Start of Block
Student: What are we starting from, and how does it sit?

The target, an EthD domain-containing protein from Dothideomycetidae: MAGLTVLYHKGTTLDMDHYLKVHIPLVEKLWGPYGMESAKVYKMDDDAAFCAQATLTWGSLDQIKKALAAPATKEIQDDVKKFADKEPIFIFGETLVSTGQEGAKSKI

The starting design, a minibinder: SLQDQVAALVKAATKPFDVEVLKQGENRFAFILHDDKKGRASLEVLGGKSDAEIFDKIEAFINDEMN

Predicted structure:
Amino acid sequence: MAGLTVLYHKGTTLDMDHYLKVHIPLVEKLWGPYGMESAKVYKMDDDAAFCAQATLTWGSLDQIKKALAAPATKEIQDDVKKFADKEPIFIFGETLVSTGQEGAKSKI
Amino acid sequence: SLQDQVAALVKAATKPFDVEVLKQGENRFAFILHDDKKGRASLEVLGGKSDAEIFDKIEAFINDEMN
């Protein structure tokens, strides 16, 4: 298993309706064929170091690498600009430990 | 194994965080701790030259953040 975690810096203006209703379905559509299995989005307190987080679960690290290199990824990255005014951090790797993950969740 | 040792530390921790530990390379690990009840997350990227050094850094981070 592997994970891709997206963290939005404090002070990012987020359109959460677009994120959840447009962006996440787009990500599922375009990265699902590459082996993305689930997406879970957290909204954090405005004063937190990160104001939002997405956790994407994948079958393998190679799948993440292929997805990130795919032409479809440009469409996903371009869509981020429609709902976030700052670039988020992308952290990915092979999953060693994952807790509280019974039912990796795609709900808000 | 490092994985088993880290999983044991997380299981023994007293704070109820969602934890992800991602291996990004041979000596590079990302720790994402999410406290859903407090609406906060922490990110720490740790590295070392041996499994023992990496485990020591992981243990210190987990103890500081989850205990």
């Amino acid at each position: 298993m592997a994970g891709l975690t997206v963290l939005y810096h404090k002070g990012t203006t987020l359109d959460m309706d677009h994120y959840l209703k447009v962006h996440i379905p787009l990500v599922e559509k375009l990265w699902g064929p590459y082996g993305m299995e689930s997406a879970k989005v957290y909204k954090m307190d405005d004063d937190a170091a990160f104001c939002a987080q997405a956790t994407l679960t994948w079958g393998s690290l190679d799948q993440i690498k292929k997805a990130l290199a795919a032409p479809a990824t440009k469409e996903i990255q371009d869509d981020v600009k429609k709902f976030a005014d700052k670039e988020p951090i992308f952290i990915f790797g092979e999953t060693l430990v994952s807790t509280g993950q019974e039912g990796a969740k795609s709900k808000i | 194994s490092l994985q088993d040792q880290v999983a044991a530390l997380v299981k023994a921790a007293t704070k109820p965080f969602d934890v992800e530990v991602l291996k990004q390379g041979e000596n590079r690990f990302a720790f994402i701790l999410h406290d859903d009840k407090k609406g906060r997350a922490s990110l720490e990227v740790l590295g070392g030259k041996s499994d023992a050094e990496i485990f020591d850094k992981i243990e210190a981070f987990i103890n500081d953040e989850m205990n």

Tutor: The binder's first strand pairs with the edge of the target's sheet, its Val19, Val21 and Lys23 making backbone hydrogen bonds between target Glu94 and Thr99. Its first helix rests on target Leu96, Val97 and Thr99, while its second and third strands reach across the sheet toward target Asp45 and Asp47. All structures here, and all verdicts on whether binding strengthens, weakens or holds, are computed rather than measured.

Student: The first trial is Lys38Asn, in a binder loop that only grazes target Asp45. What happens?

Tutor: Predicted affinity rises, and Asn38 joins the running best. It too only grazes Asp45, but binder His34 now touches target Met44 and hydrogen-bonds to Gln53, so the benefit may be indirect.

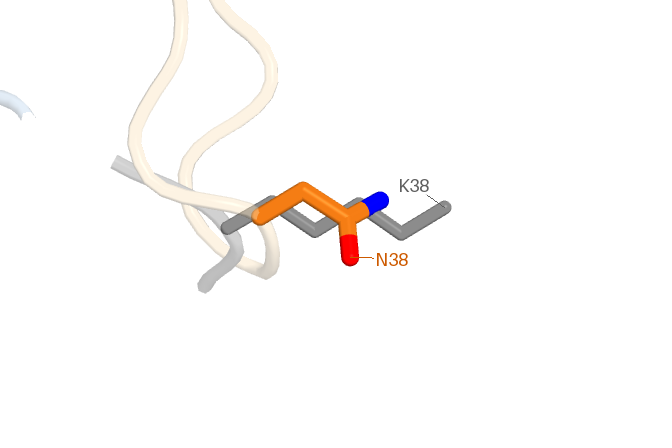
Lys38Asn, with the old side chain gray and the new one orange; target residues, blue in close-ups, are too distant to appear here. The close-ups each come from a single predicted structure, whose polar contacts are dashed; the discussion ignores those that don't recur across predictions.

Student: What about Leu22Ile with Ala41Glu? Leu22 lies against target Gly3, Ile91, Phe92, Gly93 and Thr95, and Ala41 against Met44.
End of Block
Take the listing above and retype it exactly. Its pictures are to be omitted.

Student: What are we starting from, and how does it sit?

The target, an EthD domain-containing protein from Dothideomycetidae: MAGLTVLYHKGTTLDMDHYLKVHIPLVEKLWGPYGMESAKVYKMDDDAAFCAQATLTWGSLDQIKKALAAPATKEIQDDVKKFADKEPIFIFGETLVSTGQEGAKSKI

The starting design, a minibinder: SLQDQVAALVKAATKPFDVEVLKQGENRFAFILHDDKKGRASLEVLGGKSDAEIFDKIEAFINDEMN

Predicted structure:
Amino acid sequence: MAGLTVLYHKGTTLDMDHYLKVHIPLVEKLWGPYGMESAKVYKMDDDAAFCAQATLTWGSLDQIKKALAAPATKEIQDDVKKFADKEPIFIFGETLVSTGQEGAKSKI
Amino acid sequence: SLQDQVAALVKAATKPFDVEVLKQGENRFAFILHDDKKGRASLEVLGGKSDAEIFDKIEAFINDEMN
């Protein structure tokens, strides 16, 4: 298993309706064929170091690498600009430990 | 194994965080701790030259953040 975690810096203006209703379905559509299995989005307190987080679960690290290199990824990255005014951090790797993950969740 | 040792530390921790530990390379690990009840997350990227050094850094981070 592997994970891709997206963290939005404090002070990012987020359109959460677009994120959840447009962006996440787009990500599922375009990265699902590459082996993305689930997406879970957290909204954090405005004063937190990160104001939002997405956790994407994948079958393998190679799948993440292929997805990130795919032409479809440009469409996903371009869509981020429609709902976030700052670039988020992308952290990915092979999953060693994952807790509280019974039912990796795609709900808000 | 490092994985088993880290999983044991997380299981023994007293704070109820969602934890992800991602291996990004041979000596590079990302720790994402999410406290859903407090609406906060922490990110720490740790590295070392041996499994023992990496485990020591992981243990210190987990103890500081989850205990």
């Amino acid at each position: 298993m592997a994970g891709l975690t997206v963290l939005y810096h404090k002070g990012t203006t987020l359109d959460m309706d677009h994120y959840l209703k447009v962006h996440i379905p787009l990500v599922e559509k375009l990265w699902g064929p590459y082996g993305m299995e689930s997406a879970k989005v957290y909204k954090m307190d405005d004063d937190a170091a990160f104001c939002a987080q997405a956790t994407l679960t994948w079958g393998s690290l190679d799948q993440i690498k292929k997805a990130l290199a795919a032409p479809a990824t440009k469409e996903i990255q371009d869509d981020v600009k429609k709902f976030a005014d700052k670039e988020p951090i992308f952290i990915f790797g092979e999953t060693l430990v994952s807790t509280g993950q019974e039912g990796a969740k795609s709900k808000i | 194994s490092l994985q088993d040792q880290v999983a044991a530390l997380v299981k023994a921790a007293t704070k109820p965080f969602d934890v992800e530990v991602l291996k990004q390379g041979e000596n590079r690990f990302a720790f994402i701790l999410h406290d859903d009840k407090k609406g906060r997350a922490s990110l720490e990227v740790l590295g070392g030259k041996s499994d023992a050094e990496i485990f020591d850094k992981i243990e210190a981070f987990i103890n500081d953040e989850m205990n």

Tutor: The binder's first strand pairs with the edge of the target's sheet, its Val19, Val21 and Lys23 making backbone hydrogen bonds between target Glu94 and Thr99. Its first helix rests on target Leu96, Val97 and Thr99, while its second and third strands reach across the sheet toward target Asp45 and Asp47. All structures here, and all verdicts on whether binding strengthens, weakens or holds, are computed rather than measured.

Student: The first trial is Lys38Asn, in a binder loop that only grazes target Asp45. What happens?

Tutor: Predicted affinity rises, and Asn38 joins the running best. It too only grazes Asp45, but binder His34 now touches target Met44 and hydrogen-bonds to Gln53, so the benefit may be indirect.

Lys38Asn, with the old side chain gray and the new one orange; target residues, blue in close-ups, are too distant to appear here. The close-ups each come from a single predicted structure, whose polar contacts are dashed; the discussion ignores those that don't recur across predictions.

Student: What about Leu22Ile with Ala41Glu? Leu22 lies against target Gly3, Ile91, Phe92, Gly93 and Thr95, and Ala41 against Met44.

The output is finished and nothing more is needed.